[Start of section]

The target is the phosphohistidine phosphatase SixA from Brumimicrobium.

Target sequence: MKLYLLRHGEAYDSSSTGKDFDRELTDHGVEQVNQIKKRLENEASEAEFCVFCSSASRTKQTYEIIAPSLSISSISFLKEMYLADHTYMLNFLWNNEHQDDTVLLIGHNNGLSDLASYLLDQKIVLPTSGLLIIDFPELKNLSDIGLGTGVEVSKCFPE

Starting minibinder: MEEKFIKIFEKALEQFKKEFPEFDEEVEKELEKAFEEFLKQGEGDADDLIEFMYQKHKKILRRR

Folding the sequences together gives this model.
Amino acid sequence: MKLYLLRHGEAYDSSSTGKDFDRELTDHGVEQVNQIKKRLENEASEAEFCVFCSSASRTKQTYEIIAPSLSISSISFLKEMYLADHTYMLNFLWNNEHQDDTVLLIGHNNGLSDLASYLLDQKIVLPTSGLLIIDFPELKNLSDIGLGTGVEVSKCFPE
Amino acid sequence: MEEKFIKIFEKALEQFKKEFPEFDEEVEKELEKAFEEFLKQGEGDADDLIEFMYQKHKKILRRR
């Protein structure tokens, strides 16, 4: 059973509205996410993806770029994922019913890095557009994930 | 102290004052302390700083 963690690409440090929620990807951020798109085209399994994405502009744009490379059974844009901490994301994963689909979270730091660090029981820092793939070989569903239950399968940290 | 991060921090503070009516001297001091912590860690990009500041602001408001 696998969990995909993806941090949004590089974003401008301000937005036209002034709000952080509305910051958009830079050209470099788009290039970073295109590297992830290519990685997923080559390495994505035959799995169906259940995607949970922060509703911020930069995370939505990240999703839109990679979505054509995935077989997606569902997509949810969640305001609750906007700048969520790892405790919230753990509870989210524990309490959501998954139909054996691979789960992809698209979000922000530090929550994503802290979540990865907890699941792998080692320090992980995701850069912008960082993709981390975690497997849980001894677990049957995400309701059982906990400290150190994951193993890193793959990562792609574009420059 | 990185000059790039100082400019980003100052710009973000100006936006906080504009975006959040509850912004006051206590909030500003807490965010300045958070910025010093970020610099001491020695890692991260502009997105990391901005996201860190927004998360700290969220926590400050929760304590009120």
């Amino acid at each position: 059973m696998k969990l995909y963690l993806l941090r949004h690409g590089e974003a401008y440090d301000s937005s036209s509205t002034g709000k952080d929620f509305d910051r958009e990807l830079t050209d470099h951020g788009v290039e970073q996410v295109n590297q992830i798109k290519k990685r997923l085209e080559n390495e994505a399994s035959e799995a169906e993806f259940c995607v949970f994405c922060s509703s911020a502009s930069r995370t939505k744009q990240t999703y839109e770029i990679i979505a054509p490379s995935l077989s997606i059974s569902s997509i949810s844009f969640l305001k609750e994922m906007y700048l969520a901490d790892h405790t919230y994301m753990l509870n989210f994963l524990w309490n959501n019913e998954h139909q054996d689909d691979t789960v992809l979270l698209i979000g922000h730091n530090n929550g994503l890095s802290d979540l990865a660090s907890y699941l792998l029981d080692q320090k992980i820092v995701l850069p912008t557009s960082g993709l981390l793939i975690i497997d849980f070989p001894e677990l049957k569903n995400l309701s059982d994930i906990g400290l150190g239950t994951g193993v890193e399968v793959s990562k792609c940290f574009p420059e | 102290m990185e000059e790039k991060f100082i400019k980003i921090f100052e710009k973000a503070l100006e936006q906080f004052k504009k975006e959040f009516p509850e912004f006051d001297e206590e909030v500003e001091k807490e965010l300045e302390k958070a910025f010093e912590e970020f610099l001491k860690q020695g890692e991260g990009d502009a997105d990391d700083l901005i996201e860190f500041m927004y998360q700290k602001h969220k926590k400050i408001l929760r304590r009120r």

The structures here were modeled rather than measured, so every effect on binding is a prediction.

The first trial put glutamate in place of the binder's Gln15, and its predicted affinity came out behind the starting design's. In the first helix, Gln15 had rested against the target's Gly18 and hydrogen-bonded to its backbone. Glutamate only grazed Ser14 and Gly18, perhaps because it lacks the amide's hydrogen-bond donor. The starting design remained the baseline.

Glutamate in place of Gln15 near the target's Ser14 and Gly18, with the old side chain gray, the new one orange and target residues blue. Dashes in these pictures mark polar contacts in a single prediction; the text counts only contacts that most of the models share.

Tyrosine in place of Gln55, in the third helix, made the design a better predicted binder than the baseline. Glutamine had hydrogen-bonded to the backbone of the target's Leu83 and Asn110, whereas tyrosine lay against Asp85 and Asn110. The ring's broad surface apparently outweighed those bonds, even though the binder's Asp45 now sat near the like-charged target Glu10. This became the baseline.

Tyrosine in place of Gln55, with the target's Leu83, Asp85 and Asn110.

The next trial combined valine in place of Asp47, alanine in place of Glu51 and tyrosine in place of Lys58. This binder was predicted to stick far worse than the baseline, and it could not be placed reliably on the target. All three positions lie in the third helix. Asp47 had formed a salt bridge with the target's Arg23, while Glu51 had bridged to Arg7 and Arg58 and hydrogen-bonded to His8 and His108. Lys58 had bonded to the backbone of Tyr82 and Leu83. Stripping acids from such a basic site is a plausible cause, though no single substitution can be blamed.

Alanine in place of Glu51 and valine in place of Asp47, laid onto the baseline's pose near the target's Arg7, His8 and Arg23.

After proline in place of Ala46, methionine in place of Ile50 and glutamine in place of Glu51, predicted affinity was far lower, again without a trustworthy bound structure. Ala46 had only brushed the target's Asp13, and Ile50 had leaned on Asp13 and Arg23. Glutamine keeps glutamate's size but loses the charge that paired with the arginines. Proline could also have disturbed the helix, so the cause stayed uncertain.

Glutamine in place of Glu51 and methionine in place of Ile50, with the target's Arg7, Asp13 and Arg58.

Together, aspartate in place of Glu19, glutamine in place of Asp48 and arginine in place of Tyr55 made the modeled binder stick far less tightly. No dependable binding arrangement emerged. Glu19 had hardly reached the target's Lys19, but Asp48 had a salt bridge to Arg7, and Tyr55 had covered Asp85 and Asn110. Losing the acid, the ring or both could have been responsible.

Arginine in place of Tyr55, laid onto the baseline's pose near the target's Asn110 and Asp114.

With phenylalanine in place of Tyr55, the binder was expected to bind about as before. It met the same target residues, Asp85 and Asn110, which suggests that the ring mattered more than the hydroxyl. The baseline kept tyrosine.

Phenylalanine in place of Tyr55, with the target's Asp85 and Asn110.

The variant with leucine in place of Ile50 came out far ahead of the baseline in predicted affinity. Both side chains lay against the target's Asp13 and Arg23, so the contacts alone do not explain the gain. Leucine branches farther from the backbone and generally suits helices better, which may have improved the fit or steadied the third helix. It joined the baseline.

[End of section]

▸ **EXERCISE AIM**
Take every line above carrying "third" and return it.

▸ **OUTPUT OF THE TASK**
Tyrosine in place of Gln55, in the third helix, made the design a better predicted binder than the baseline. Glutamine had hydrogen-bonded to the backbone of the target's Leu83 and Asn110, whereas tyrosine lay against Asp85 and Asn110. The ring's broad surface apparently outweighed those bonds, even though the binder's Asp45 now sat near the like-charged target Glu10. This became the baseline.
The next trial combined valine in place of Asp47, alanine in place of Glu51 and tyrosine in place of Lys58. This binder was predicted to stick far worse than the baseline, and it could not be placed reliably on the target. All three positions lie in the third helix. Asp47 had formed a salt bridge with the target's Arg23, while Glu51 had bridged to Arg7 and Arg58 and hydrogen-bonded to His8 and His108. Lys58 had bonded to the backbone of Tyr82 and Leu83. Stripping acids from such a basic site is a plausible cause, though no single substitution can be blamed.
The variant with leucine in place of Ile50 came out far ahead of the baseline in predicted affinity. Both side chains lay against the target's Asp13 and Arg23, so the contacts alone do not explain the gain. Leucine branches farther from the backbone and generally suits helices better, which may have improved the fit or steadied the third helix. It joined the baseline.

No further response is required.